Am liebsten schreibe ich nämlich abends, wenn meine Kinder im Bett sind und ich wirklich Ruhe habe und nicht mehr damit rechnen muss innerhalb der nächsten Minute unterbrochen zu werden. Es gibt nichts, das ich schlimmer finde als wieder herausgerissen zu werden, wenn ich gerade in eine Geschichte eingetaucht bin. Aber auch früher als ich noch keine Familie hatte, habe ich am liebsten abends geschrieben. Dann meist noch deutlich später als jetzt. Oft habe ich auch ernst nachts angefangen, also um 23 oder 24 Uhr, um dann bis 3 Uhr durchzuschreiben und völlig k.o. ins Bett zu fallen. Damals wurde ich ja auch noch nicht spätestens um 7 Uhr von meinem persönlichen Weckdienst aus den Federn gerissen.

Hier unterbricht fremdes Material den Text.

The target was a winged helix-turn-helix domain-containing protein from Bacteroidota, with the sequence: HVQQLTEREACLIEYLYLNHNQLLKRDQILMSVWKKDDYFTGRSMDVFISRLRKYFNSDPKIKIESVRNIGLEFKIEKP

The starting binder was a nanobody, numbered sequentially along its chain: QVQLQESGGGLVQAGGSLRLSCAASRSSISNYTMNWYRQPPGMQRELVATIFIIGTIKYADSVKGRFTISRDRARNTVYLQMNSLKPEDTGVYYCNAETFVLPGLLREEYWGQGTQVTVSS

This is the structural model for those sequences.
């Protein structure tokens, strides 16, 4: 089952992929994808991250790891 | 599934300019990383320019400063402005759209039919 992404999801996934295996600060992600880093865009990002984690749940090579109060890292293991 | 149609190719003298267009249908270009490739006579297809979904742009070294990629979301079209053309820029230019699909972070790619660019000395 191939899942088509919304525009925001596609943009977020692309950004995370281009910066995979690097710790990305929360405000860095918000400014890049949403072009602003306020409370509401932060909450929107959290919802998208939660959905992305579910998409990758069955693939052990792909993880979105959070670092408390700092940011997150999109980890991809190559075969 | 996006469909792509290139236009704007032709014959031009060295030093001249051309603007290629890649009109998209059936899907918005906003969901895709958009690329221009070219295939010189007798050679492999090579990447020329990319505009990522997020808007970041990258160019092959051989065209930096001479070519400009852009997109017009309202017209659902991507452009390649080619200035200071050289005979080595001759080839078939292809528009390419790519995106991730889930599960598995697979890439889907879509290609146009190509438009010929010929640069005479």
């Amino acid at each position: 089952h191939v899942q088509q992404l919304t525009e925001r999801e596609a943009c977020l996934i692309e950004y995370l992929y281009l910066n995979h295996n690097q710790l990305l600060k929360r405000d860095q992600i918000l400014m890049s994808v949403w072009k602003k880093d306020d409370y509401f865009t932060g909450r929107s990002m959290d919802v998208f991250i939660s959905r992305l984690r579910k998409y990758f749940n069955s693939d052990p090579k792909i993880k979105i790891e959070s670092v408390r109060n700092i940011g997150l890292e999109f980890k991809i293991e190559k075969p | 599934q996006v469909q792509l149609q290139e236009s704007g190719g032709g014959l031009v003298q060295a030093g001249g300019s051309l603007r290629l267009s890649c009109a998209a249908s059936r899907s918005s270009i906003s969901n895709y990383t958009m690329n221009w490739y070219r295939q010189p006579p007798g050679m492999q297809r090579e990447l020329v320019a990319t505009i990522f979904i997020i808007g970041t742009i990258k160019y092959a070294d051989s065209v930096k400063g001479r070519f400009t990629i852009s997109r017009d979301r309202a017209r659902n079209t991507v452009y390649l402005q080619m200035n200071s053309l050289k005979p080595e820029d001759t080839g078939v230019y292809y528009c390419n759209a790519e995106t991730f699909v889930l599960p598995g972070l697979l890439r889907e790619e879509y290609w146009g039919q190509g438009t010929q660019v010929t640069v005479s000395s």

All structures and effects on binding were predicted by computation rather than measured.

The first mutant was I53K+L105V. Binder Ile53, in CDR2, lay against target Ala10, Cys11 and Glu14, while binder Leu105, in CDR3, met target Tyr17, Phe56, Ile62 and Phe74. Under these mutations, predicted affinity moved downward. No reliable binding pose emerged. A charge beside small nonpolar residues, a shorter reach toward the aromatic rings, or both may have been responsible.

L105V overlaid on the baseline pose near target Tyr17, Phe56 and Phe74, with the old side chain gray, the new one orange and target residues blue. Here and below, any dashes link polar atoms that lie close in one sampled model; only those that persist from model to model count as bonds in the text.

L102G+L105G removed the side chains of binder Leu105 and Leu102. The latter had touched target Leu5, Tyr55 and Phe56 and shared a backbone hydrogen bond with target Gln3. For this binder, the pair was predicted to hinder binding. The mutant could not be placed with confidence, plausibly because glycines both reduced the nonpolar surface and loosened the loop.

Für mich hat es einfach etwas total Entspannendes und Inspirierendes, wenn ich weiß, dass das Schreiben das Letzte ist, was ich am Tag tun werde und dass ich mit diesen Gedanken ins Bett gehen und die Geschichte weiterspinnen kann. Außerdem fühle ich mich sowieso nach sechs Uhr abends schon immer am wohlsten. Meine Abende sind für mich einfach heilig und ich hasse es, wenn ich sie mit etwas verbringen muss, was mir nicht gefällt. Ein Abend an dem ich geschrieben habe war hingegen für mich schon immer die totale Erfüllung.

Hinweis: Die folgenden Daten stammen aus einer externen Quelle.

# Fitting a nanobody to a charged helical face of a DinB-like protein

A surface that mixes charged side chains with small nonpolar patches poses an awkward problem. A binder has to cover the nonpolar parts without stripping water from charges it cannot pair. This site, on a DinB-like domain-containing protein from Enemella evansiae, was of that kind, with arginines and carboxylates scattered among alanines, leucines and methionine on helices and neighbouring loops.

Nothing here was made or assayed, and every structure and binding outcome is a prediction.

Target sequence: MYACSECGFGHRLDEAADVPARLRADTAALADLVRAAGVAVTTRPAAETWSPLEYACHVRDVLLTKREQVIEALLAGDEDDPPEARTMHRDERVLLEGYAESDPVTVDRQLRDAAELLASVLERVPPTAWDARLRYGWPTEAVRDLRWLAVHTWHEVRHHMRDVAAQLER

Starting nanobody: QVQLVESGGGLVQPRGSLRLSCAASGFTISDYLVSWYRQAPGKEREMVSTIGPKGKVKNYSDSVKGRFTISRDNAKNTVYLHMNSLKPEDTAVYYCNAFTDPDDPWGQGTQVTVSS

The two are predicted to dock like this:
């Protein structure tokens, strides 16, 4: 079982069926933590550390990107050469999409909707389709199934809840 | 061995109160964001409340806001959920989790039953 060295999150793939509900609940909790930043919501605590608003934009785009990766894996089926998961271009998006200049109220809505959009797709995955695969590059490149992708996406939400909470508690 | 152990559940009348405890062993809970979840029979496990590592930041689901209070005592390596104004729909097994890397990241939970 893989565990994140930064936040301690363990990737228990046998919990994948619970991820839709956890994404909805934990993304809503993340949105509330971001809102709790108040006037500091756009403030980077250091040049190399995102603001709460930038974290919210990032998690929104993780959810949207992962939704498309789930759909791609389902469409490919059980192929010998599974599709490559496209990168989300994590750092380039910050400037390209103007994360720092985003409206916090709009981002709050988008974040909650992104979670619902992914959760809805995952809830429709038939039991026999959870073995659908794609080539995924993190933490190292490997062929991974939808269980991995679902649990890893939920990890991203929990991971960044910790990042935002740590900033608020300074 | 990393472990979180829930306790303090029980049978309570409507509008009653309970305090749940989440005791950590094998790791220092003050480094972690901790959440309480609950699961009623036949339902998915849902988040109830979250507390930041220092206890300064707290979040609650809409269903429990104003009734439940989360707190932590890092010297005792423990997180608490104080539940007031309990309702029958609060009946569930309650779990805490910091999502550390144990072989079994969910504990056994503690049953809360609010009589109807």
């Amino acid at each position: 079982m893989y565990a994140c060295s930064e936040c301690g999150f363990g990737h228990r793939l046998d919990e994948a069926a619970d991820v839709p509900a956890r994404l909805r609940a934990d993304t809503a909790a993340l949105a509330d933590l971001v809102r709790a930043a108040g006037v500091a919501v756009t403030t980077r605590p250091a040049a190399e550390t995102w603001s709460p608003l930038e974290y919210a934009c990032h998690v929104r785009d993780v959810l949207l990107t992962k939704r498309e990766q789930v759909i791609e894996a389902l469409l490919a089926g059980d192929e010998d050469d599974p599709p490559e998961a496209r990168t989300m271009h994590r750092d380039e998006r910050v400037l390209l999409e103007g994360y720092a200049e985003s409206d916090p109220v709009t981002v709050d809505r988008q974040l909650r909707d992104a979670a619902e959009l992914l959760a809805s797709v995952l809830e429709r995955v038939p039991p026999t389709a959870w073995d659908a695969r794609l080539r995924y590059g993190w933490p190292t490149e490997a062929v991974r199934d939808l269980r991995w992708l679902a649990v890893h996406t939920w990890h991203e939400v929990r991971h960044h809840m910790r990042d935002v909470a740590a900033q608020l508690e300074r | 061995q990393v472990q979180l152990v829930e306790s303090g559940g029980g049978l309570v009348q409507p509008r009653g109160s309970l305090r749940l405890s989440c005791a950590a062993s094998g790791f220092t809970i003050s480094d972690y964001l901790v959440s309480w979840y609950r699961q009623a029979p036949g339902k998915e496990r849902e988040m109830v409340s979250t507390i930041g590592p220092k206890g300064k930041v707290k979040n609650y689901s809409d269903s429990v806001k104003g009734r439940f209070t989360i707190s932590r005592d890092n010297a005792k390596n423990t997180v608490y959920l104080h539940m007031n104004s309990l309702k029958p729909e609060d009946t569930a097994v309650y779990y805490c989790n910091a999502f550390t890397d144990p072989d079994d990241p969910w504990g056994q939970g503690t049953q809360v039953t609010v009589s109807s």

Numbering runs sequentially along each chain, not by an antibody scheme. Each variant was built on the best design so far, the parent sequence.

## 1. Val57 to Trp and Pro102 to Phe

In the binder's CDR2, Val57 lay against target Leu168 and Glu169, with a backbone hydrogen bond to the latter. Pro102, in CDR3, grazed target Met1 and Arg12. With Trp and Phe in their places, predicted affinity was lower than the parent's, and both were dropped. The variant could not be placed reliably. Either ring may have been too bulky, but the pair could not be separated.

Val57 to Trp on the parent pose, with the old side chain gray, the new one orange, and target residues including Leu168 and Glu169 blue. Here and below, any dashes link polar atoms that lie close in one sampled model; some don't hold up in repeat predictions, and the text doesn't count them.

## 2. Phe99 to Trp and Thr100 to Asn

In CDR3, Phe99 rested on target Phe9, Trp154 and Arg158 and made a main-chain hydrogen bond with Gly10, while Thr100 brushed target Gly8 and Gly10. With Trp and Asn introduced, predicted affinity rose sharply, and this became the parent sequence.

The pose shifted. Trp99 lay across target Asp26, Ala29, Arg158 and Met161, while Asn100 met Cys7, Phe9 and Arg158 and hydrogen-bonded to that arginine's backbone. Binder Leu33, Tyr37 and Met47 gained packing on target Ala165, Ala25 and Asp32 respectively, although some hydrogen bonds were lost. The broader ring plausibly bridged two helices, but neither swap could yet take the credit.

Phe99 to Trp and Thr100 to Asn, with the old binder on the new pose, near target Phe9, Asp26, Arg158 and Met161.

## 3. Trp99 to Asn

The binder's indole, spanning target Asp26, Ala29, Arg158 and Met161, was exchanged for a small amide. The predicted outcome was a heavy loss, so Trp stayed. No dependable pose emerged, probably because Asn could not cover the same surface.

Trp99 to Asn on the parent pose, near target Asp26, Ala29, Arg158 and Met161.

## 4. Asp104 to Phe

Ein bisschen schade finde ich selbst, dass ich den Anfang manchmal etwas vor mir herschiebe, denn sogar wenn ich mich den ganzen Tag darauf freue zu schreiben, schiebe ich Abends den Anfang manchmal vor mir her, weil ich das Gefühl habe doch zu müde und uninspiriert zu sein. Dadurch entgeht mir manchmal wertvolle Zeit.

Außerdem würde ich mir manchmal wünschen, dass es mir nicht ganz so schwer fallen würde auch am Vormittag zu schreiben, denn von den wenigen Malen, die ich es geschafft habe, mich vor der Mittagszeit an eine Geschichte zu setzen weiß ich, dass es mir den ganzen Tag über besser geht, wenn ich schon ein wenig geschrieben habe, weil ich einfach das Gefühl habe schon etwas sehr Sinnvolles getan zu haben.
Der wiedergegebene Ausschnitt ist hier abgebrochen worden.